* What is being asked: A line qualifies if it holds the string "User". Copy every qualifying line from the records.

* Input for this task:
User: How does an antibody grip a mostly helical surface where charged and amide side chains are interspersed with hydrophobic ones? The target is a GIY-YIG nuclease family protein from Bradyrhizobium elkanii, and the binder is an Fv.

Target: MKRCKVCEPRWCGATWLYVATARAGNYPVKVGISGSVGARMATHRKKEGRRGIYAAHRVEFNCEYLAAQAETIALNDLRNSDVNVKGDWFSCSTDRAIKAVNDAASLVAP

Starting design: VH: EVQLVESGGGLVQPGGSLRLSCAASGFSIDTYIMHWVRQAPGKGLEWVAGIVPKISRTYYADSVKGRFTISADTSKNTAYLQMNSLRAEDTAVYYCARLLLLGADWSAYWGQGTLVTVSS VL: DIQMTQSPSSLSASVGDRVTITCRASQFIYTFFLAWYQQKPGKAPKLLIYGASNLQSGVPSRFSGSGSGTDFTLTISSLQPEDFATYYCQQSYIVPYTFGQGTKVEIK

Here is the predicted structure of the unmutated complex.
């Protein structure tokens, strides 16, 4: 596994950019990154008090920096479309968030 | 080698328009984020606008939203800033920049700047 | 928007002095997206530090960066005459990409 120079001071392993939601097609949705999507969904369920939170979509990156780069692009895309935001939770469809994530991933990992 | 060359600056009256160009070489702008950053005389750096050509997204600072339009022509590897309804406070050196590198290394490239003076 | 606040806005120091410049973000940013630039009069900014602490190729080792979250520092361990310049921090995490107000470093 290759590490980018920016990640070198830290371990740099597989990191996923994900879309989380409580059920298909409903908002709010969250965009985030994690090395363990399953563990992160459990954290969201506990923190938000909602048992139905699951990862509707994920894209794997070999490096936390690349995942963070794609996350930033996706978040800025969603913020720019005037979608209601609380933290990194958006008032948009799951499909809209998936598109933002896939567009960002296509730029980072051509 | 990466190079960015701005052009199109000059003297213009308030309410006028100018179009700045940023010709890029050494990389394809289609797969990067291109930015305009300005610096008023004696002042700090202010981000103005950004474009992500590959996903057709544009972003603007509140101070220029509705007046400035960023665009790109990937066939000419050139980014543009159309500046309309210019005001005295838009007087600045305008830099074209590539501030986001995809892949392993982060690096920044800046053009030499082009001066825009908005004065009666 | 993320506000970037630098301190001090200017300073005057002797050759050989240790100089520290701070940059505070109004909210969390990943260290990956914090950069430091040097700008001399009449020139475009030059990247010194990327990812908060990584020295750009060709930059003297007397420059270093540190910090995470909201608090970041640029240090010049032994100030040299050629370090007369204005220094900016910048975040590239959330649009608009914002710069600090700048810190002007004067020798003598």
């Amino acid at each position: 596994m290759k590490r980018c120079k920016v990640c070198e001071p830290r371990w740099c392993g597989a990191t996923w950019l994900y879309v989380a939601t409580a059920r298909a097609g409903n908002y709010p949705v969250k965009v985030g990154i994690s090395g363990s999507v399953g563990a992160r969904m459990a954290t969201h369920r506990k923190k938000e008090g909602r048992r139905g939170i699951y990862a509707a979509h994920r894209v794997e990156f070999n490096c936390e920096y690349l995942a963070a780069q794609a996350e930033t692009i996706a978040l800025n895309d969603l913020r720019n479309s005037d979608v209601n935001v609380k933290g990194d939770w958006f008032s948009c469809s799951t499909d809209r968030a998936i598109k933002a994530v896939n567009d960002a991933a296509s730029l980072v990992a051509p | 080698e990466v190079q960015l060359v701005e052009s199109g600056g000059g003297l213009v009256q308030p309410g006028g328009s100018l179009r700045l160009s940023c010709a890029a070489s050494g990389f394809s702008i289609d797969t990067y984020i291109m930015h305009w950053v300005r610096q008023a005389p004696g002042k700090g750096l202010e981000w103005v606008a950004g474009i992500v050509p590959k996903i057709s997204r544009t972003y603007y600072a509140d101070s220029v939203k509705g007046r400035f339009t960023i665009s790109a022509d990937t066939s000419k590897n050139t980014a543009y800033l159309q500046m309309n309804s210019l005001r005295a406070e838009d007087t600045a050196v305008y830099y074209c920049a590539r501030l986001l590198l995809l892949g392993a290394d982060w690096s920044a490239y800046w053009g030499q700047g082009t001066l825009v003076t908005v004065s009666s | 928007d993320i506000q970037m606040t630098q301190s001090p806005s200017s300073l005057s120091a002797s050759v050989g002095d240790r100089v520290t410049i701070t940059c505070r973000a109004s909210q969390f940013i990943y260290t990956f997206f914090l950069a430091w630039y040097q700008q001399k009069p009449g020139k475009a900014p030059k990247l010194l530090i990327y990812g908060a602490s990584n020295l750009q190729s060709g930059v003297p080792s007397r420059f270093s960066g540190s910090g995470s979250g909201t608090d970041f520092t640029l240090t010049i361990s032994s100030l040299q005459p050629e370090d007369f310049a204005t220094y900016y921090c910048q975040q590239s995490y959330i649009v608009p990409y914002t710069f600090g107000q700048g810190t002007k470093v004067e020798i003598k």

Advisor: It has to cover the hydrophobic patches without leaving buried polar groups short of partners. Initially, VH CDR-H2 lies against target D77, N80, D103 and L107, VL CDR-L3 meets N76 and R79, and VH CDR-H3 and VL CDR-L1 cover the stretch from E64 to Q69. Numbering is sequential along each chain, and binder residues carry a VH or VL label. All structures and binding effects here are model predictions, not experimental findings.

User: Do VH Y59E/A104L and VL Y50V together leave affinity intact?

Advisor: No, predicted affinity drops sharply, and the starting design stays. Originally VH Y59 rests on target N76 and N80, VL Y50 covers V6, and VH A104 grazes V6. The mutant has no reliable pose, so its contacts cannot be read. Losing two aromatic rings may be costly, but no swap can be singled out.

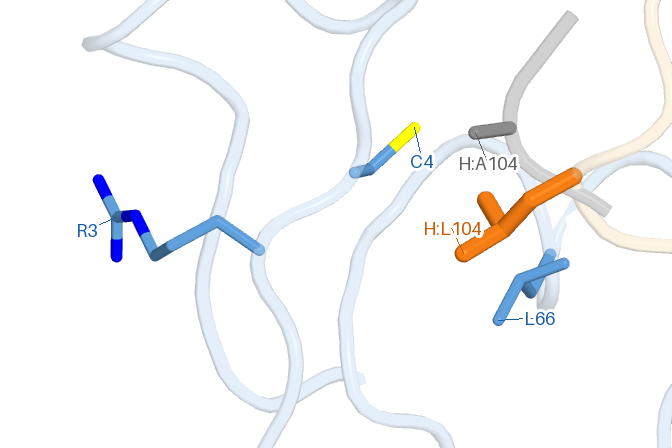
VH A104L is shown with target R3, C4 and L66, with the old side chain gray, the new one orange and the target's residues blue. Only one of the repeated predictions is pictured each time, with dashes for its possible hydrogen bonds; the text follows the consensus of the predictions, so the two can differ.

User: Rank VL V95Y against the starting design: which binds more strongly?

==

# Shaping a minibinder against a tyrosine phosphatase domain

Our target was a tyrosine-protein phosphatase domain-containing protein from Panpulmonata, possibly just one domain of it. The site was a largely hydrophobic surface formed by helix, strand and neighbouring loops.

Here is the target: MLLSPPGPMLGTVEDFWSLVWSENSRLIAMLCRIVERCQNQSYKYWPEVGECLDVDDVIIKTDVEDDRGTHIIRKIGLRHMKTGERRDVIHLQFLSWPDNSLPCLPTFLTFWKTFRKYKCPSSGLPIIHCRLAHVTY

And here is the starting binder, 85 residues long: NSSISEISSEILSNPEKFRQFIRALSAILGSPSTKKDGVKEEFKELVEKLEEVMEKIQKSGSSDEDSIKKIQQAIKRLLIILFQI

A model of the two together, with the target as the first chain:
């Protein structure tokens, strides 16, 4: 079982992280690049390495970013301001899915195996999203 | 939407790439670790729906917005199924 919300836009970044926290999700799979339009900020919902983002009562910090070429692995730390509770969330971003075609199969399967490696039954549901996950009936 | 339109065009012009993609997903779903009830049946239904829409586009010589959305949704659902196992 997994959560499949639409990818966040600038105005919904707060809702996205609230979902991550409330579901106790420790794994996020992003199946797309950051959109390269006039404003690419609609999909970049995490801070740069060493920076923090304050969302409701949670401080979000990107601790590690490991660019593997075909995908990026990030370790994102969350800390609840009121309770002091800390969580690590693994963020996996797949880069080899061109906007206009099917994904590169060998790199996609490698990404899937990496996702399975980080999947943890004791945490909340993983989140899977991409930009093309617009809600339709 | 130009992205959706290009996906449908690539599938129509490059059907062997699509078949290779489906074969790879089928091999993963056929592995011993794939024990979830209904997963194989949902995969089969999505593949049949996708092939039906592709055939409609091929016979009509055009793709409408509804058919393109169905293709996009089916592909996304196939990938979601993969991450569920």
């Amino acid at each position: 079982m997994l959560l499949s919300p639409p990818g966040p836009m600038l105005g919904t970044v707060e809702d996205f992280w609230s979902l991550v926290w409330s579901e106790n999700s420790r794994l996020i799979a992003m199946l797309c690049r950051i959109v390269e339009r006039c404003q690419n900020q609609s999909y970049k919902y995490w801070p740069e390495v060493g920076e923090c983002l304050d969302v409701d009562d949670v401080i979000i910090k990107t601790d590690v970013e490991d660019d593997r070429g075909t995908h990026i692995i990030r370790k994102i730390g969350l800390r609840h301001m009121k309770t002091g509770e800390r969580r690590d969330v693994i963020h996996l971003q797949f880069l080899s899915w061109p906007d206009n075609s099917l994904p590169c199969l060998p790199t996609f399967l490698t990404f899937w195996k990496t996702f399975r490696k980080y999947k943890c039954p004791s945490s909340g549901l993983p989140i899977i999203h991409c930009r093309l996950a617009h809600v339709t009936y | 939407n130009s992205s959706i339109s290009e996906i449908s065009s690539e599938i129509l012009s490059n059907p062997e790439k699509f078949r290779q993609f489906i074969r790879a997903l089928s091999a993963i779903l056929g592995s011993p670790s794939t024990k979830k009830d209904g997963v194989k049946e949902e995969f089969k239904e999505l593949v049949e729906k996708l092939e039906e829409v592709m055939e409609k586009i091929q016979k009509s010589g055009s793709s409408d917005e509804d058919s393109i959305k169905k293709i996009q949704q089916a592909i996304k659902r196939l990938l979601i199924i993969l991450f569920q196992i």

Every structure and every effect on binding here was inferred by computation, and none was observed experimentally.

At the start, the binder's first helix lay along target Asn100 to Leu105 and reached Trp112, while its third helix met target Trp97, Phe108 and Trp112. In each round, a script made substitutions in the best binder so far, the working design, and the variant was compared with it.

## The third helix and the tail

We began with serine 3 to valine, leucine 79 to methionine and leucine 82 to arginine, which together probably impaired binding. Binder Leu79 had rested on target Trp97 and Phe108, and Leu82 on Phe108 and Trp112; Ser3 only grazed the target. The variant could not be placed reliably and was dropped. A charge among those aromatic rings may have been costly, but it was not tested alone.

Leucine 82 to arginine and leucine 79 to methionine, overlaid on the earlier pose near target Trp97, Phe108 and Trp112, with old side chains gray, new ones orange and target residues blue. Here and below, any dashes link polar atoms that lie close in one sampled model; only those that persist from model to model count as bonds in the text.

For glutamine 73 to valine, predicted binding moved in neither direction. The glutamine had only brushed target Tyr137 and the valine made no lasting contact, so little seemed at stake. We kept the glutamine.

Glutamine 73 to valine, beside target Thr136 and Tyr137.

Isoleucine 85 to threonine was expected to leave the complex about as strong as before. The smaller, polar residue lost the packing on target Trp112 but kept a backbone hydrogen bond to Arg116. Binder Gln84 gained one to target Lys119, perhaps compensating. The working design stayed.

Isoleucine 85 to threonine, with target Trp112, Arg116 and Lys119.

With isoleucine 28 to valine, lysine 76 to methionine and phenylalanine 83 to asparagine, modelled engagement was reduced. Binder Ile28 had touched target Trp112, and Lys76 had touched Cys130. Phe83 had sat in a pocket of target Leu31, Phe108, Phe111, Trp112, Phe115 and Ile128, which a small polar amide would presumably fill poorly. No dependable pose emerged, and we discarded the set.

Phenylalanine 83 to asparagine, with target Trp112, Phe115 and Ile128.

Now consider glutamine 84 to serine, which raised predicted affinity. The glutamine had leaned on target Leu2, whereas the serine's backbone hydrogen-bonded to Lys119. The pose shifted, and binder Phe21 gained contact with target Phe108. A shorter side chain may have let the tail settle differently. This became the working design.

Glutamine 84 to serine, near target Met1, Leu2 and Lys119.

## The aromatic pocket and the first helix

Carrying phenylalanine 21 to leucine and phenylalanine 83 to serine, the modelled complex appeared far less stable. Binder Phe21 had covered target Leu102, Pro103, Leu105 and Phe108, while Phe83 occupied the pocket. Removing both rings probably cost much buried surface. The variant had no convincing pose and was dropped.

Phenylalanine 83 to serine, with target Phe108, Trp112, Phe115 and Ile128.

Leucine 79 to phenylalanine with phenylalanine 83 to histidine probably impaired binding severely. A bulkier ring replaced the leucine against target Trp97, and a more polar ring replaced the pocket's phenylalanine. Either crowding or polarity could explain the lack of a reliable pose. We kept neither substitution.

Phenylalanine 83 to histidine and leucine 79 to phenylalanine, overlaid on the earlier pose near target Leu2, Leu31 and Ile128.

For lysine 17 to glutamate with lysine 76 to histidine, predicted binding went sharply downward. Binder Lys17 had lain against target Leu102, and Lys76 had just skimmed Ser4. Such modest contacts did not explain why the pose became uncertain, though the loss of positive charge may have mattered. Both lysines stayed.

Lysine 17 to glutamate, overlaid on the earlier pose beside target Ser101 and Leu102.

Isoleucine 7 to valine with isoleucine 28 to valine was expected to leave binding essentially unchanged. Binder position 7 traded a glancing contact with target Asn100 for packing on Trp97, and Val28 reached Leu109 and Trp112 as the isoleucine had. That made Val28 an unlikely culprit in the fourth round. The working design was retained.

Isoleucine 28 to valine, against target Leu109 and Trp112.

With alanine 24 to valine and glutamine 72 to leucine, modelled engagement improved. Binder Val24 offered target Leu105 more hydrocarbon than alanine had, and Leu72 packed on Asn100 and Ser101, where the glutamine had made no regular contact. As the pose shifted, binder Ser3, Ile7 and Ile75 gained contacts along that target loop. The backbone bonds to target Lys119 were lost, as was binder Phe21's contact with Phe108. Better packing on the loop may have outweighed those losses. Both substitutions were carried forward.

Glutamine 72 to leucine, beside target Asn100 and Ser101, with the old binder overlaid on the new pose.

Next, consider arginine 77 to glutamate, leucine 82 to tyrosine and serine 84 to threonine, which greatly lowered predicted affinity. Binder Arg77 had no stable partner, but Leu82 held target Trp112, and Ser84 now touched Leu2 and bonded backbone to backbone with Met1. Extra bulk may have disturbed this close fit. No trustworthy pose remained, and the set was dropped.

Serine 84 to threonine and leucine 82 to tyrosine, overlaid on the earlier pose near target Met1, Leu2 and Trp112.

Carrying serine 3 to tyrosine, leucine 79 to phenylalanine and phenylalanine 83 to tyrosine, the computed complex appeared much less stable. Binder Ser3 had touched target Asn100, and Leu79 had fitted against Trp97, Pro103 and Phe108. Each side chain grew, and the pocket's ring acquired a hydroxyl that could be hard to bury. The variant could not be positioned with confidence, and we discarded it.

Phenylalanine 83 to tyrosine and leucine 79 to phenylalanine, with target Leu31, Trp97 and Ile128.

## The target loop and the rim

* Answer space:
User: How does an antibody grip a mostly helical surface where charged and amide side chains are interspersed with hydrophobic ones? The target is a GIY-YIG nuclease family protein from Bradyrhizobium elkanii, and the binder is an Fv.
User: Do VH Y59E/A104L and VL Y50V together leave affinity intact?
User: Rank VL V95Y against the starting design: which binds more strongly?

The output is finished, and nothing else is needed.